__Directions for this task__. Return exactly the span of lines in the following data that opens with the line containing "Target, an integrase" and closes with the line containing "Folding the sequences". Include nothing else.

+--

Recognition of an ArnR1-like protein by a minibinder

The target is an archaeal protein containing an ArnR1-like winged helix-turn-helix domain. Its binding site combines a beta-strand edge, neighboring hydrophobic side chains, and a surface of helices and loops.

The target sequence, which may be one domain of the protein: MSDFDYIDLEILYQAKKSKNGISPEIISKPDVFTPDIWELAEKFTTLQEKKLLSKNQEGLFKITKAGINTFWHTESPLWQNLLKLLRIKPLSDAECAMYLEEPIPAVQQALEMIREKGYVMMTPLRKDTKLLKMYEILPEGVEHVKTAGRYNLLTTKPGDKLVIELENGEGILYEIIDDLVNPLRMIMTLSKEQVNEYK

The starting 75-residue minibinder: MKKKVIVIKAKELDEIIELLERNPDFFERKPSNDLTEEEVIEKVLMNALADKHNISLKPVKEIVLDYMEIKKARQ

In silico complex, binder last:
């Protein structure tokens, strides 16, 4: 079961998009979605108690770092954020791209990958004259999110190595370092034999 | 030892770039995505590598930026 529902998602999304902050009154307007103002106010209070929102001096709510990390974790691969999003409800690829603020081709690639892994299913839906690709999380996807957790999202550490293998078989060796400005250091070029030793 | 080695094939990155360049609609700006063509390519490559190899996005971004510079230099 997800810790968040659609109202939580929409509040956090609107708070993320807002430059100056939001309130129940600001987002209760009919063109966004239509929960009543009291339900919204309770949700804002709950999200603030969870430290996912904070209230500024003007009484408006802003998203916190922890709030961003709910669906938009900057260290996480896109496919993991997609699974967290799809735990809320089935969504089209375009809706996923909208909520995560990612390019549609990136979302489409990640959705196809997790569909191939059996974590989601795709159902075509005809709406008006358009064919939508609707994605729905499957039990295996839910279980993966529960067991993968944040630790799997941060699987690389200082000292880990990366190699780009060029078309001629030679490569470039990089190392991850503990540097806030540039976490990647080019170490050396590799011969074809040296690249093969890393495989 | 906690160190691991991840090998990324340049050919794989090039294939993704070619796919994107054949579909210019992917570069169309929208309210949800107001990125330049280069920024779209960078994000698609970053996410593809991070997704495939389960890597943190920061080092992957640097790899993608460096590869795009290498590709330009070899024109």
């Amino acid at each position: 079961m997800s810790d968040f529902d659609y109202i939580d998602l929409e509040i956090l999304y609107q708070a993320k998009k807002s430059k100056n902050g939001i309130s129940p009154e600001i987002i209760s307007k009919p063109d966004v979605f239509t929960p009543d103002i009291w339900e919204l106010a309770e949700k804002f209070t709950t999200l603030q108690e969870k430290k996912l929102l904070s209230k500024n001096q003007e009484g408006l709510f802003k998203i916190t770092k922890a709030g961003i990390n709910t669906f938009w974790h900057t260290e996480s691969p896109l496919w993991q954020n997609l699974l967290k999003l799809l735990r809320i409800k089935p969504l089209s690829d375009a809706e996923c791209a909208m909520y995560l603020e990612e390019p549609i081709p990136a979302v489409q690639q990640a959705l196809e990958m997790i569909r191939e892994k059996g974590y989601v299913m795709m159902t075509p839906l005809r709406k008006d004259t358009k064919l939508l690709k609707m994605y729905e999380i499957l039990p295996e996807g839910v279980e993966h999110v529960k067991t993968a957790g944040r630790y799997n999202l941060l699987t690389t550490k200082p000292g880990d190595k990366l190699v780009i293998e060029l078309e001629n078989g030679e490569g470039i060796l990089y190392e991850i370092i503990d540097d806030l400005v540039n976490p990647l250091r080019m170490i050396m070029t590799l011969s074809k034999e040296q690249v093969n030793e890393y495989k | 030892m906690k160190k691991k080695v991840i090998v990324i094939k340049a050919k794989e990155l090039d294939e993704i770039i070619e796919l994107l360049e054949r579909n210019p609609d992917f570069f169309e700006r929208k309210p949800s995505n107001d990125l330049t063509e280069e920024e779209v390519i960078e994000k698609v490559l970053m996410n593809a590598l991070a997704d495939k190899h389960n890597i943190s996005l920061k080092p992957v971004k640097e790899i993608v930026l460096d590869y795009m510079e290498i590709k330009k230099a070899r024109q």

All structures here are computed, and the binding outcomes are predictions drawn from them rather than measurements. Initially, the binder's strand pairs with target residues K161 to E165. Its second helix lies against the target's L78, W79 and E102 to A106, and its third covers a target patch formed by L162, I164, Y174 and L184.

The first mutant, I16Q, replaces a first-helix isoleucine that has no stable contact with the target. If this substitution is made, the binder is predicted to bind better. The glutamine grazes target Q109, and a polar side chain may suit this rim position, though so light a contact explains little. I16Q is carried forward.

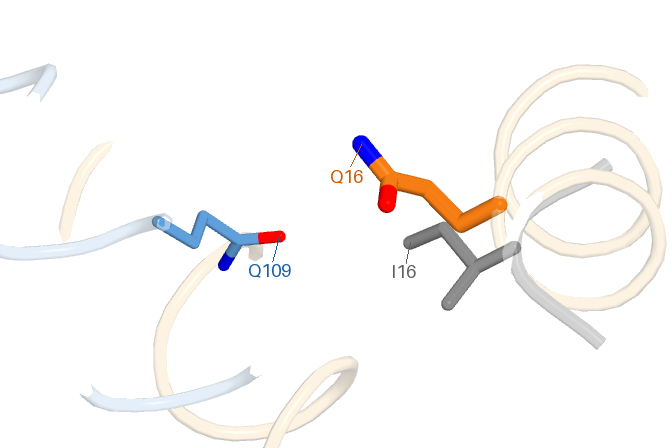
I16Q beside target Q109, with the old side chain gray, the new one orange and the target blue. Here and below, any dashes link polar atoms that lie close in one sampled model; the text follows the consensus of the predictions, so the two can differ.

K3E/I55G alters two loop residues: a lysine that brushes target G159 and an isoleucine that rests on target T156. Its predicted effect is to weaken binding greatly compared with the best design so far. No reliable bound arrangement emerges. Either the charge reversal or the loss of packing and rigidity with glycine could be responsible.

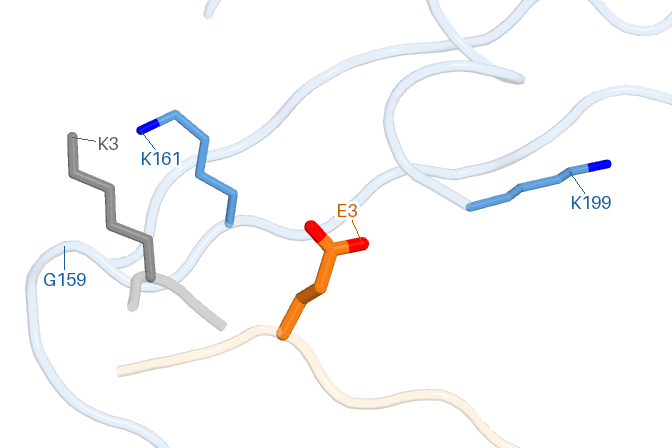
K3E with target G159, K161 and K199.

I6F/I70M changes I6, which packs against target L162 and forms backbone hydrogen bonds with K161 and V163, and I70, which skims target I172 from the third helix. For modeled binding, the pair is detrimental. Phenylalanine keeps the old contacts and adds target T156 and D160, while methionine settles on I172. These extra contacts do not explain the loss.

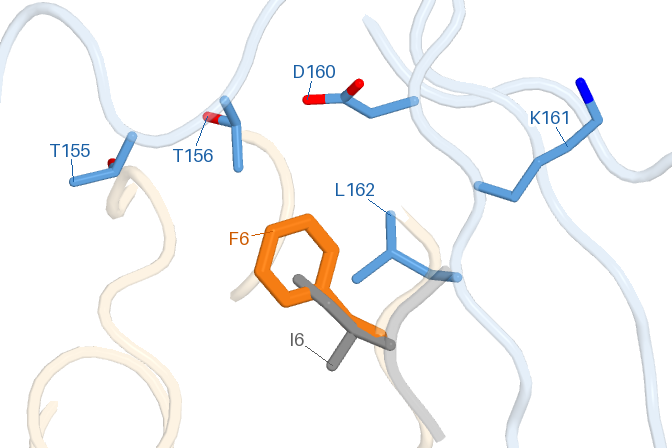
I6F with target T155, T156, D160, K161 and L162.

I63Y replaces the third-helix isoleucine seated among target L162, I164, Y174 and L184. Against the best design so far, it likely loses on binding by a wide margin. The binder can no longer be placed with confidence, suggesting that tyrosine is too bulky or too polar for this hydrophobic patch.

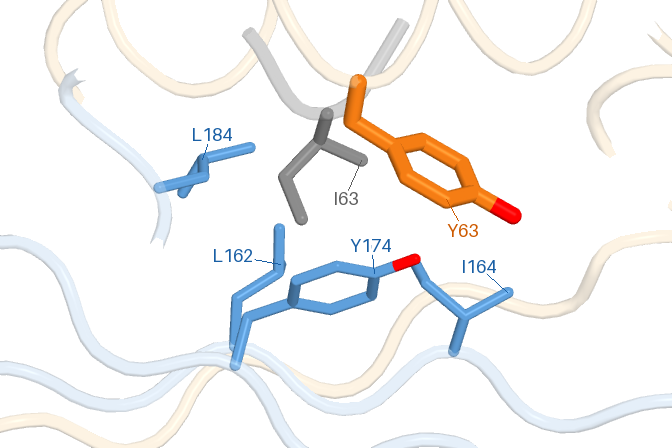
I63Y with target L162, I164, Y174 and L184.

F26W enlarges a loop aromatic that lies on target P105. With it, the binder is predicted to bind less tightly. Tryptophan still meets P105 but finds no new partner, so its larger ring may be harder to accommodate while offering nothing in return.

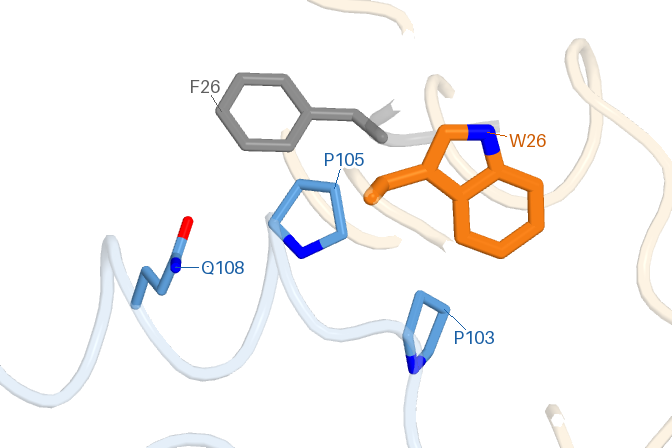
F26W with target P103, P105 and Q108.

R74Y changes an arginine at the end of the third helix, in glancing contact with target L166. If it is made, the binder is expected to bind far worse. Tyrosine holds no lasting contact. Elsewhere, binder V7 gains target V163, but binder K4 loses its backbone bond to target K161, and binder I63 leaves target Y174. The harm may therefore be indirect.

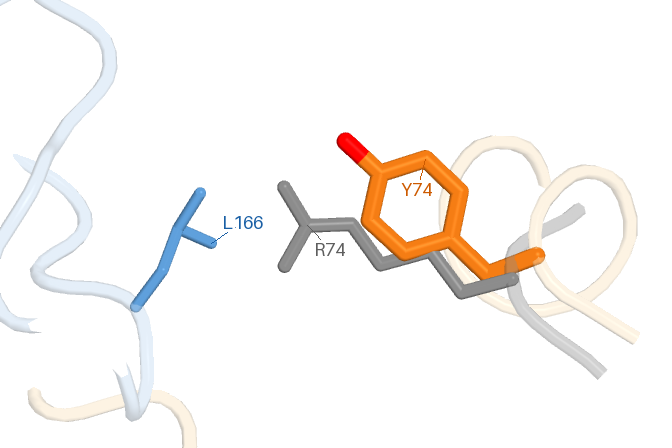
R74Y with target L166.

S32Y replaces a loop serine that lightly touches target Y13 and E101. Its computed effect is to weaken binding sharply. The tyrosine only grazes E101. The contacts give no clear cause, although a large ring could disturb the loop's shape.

+--

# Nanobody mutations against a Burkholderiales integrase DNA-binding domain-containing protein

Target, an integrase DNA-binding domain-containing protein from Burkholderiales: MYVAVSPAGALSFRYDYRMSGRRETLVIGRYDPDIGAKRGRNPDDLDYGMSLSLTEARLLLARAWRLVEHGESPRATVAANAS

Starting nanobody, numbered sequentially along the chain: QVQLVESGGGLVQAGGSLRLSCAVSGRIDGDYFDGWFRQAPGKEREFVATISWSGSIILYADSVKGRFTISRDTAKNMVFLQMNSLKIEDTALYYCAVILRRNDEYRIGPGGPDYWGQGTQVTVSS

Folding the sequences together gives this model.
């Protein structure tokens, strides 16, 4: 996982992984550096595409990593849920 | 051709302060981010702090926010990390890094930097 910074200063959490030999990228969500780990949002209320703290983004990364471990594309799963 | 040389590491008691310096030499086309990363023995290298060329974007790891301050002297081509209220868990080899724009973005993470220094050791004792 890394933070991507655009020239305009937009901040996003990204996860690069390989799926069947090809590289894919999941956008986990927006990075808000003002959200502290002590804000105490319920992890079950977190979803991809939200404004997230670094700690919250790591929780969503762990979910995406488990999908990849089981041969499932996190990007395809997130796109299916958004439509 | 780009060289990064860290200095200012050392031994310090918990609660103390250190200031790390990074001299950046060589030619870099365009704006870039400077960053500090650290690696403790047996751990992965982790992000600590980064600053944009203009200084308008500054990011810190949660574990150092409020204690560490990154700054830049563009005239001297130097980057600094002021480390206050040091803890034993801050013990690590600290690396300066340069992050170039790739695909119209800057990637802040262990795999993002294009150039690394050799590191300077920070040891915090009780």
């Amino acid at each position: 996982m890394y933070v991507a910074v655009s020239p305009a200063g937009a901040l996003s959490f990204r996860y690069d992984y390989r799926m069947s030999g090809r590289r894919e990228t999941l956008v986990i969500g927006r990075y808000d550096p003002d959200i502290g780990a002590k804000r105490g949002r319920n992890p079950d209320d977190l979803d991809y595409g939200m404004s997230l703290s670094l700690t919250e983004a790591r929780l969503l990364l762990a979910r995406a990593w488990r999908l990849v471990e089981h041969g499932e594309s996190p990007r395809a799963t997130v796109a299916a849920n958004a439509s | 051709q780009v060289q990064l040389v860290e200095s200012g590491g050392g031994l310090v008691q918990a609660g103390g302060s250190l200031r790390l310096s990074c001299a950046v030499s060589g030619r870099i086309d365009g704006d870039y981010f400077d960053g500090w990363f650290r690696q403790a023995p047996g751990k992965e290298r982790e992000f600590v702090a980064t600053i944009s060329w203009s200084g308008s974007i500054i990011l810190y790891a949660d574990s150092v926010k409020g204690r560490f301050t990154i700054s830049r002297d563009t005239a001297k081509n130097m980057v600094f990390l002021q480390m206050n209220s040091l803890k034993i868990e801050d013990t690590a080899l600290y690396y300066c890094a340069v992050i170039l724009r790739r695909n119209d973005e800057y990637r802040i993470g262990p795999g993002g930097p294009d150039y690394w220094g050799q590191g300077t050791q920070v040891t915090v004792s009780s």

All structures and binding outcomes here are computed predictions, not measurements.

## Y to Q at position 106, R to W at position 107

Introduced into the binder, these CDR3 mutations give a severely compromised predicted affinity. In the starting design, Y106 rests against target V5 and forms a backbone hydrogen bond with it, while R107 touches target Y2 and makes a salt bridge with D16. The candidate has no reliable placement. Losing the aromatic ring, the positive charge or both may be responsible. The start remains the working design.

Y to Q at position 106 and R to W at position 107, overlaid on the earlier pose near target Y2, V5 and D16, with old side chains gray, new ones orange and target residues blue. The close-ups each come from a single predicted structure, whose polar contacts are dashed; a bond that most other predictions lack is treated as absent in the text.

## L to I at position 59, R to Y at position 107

+--

__Answer__.
Target, an integrase DNA-binding domain-containing protein from Burkholderiales: MYVAVSPAGALSFRYDYRMSGRRETLVIGRYDPDIGAKRGRNPDDLDYGMSLSLTEARLLLARAWRLVEHGESPRATVAANAS

Starting nanobody, numbered sequentially along the chain: QVQLVESGGGLVQAGGSLRLSCAVSGRIDGDYFDGWFRQAPGKEREFVATISWSGSIILYADSVKGRFTISRDTAKNMVFLQMNSLKIEDTALYYCAVILRRNDEYRIGPGGPDYWGQGTQVTVSS

Folding the sequences together gives this model.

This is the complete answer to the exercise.